[Dataset records]
• • • •
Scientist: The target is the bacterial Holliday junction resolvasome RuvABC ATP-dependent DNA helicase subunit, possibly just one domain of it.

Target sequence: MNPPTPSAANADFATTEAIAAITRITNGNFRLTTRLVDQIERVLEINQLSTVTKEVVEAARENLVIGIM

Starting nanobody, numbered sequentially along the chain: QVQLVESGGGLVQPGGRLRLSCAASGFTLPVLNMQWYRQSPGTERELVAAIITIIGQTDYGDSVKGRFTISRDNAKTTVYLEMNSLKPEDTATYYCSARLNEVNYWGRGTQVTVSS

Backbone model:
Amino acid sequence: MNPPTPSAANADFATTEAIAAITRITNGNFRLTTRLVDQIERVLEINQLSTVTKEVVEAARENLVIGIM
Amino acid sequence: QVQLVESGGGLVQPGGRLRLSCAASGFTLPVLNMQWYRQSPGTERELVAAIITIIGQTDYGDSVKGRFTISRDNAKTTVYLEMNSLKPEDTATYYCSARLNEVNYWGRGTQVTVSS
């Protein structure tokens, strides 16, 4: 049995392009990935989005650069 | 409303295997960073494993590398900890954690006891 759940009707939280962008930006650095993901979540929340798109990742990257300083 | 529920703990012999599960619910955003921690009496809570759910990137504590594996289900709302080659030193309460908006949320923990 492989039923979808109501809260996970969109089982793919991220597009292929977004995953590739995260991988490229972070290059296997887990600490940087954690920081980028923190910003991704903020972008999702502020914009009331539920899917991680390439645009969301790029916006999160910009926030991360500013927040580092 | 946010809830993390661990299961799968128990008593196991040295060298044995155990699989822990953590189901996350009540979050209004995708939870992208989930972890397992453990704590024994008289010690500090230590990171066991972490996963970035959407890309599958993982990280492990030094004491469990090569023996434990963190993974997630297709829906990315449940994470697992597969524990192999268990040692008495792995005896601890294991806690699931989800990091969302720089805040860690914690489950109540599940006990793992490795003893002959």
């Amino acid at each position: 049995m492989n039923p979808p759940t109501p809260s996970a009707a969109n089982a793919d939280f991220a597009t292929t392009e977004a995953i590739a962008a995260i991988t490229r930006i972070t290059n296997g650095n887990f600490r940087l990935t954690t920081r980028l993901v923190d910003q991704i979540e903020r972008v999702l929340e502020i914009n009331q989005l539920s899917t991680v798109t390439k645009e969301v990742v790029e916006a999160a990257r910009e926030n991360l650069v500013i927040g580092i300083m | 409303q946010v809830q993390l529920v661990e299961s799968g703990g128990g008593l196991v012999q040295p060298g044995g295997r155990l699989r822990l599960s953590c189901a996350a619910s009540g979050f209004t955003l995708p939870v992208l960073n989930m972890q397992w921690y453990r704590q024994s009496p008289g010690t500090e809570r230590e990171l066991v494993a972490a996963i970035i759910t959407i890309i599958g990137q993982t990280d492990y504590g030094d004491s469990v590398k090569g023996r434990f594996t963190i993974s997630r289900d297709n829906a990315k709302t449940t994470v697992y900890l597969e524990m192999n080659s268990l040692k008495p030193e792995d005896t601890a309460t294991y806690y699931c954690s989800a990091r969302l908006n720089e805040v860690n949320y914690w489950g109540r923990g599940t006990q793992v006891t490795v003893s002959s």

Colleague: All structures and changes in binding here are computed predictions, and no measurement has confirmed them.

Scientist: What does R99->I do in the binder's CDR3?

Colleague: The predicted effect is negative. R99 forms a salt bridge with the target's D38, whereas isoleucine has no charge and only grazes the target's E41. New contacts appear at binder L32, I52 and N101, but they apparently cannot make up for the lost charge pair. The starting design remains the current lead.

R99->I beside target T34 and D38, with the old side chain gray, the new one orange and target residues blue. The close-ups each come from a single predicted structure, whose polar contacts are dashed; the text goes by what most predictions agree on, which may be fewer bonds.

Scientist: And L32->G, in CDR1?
• • • •
* **Work order**
The records must be given again in full, exactly as they were written.

* **Written answer**
Scientist: The target is the bacterial Holliday junction resolvasome RuvABC ATP-dependent DNA helicase subunit, possibly just one domain of it.

Target sequence: MNPPTPSAANADFATTEAIAAITRITNGNFRLTTRLVDQIERVLEINQLSTVTKEVVEAARENLVIGIM

Starting nanobody, numbered sequentially along the chain: QVQLVESGGGLVQPGGRLRLSCAASGFTLPVLNMQWYRQSPGTERELVAAIITIIGQTDYGDSVKGRFTISRDNAKTTVYLEMNSLKPEDTATYYCSARLNEVNYWGRGTQVTVSS

Backbone model:
Amino acid sequence: MNPPTPSAANADFATTEAIAAITRITNGNFRLTTRLVDQIERVLEINQLSTVTKEVVEAARENLVIGIM
Amino acid sequence: QVQLVESGGGLVQPGGRLRLSCAASGFTLPVLNMQWYRQSPGTERELVAAIITIIGQTDYGDSVKGRFTISRDNAKTTVYLEMNSLKPEDTATYYCSARLNEVNYWGRGTQVTVSS
């Protein structure tokens, strides 16, 4: 049995392009990935989005650069 | 409303295997960073494993590398900890954690006891 759940009707939280962008930006650095993901979540929340798109990742990257300083 | 529920703990012999599960619910955003921690009496809570759910990137504590594996289900709302080659030193309460908006949320923990 492989039923979808109501809260996970969109089982793919991220597009292929977004995953590739995260991988490229972070290059296997887990600490940087954690920081980028923190910003991704903020972008999702502020914009009331539920899917991680390439645009969301790029916006999160910009926030991360500013927040580092 | 946010809830993390661990299961799968128990008593196991040295060298044995155990699989822990953590189901996350009540979050209004995708939870992208989930972890397992453990704590024994008289010690500090230590990171066991972490996963970035959407890309599958993982990280492990030094004491469990090569023996434990963190993974997630297709829906990315449940994470697992597969524990192999268990040692008495792995005896601890294991806690699931989800990091969302720089805040860690914690489950109540599940006990793992490795003893002959």
């Amino acid at each position: 049995m492989n039923p979808p759940t109501p809260s996970a009707a969109n089982a793919d939280f991220a597009t292929t392009e977004a995953i590739a962008a995260i991988t490229r930006i972070t290059n296997g650095n887990f600490r940087l990935t954690t920081r980028l993901v923190d910003q991704i979540e903020r972008v999702l929340e502020i914009n009331q989005l539920s899917t991680v798109t390439k645009e969301v990742v790029e916006a999160a990257r910009e926030n991360l650069v500013i927040g580092i300083m | 409303q946010v809830q993390l529920v661990e299961s799968g703990g128990g008593l196991v012999q040295p060298g044995g295997r155990l699989r822990l599960s953590c189901a996350a619910s009540g979050f209004t955003l995708p939870v992208l960073n989930m972890q397992w921690y453990r704590q024994s009496p008289g010690t500090e809570r230590e990171l066991v494993a972490a996963i970035i759910t959407i890309i599958g990137q993982t990280d492990y504590g030094d004491s469990v590398k090569g023996r434990f594996t963190i993974s997630r289900d297709n829906a990315k709302t449940t994470v697992y900890l597969e524990m192999n080659s268990l040692k008495p030193e792995d005896t601890a309460t294991y806690y699931c954690s989800a990091r969302l908006n720089e805040v860690n949320y914690w489950g109540r923990g599940t006990q793992v006891t490795v003893s002959s």

Colleague: All structures and changes in binding here are computed predictions, and no measurement has confirmed them.

Scientist: What does R99->I do in the binder's CDR3?

Colleague: The predicted effect is negative. R99 forms a salt bridge with the target's D38, whereas isoleucine has no charge and only grazes the target's E41. New contacts appear at binder L32, I52 and N101, but they apparently cannot make up for the lost charge pair. The starting design remains the current lead.

R99->I beside target T34 and D38, with the old side chain gray, the new one orange and target residues blue. The close-ups each come from a single predicted structure, whose polar contacts are dashed; the text goes by what most predictions agree on, which may be fewer bonds.

Scientist: And L32->G, in CDR1?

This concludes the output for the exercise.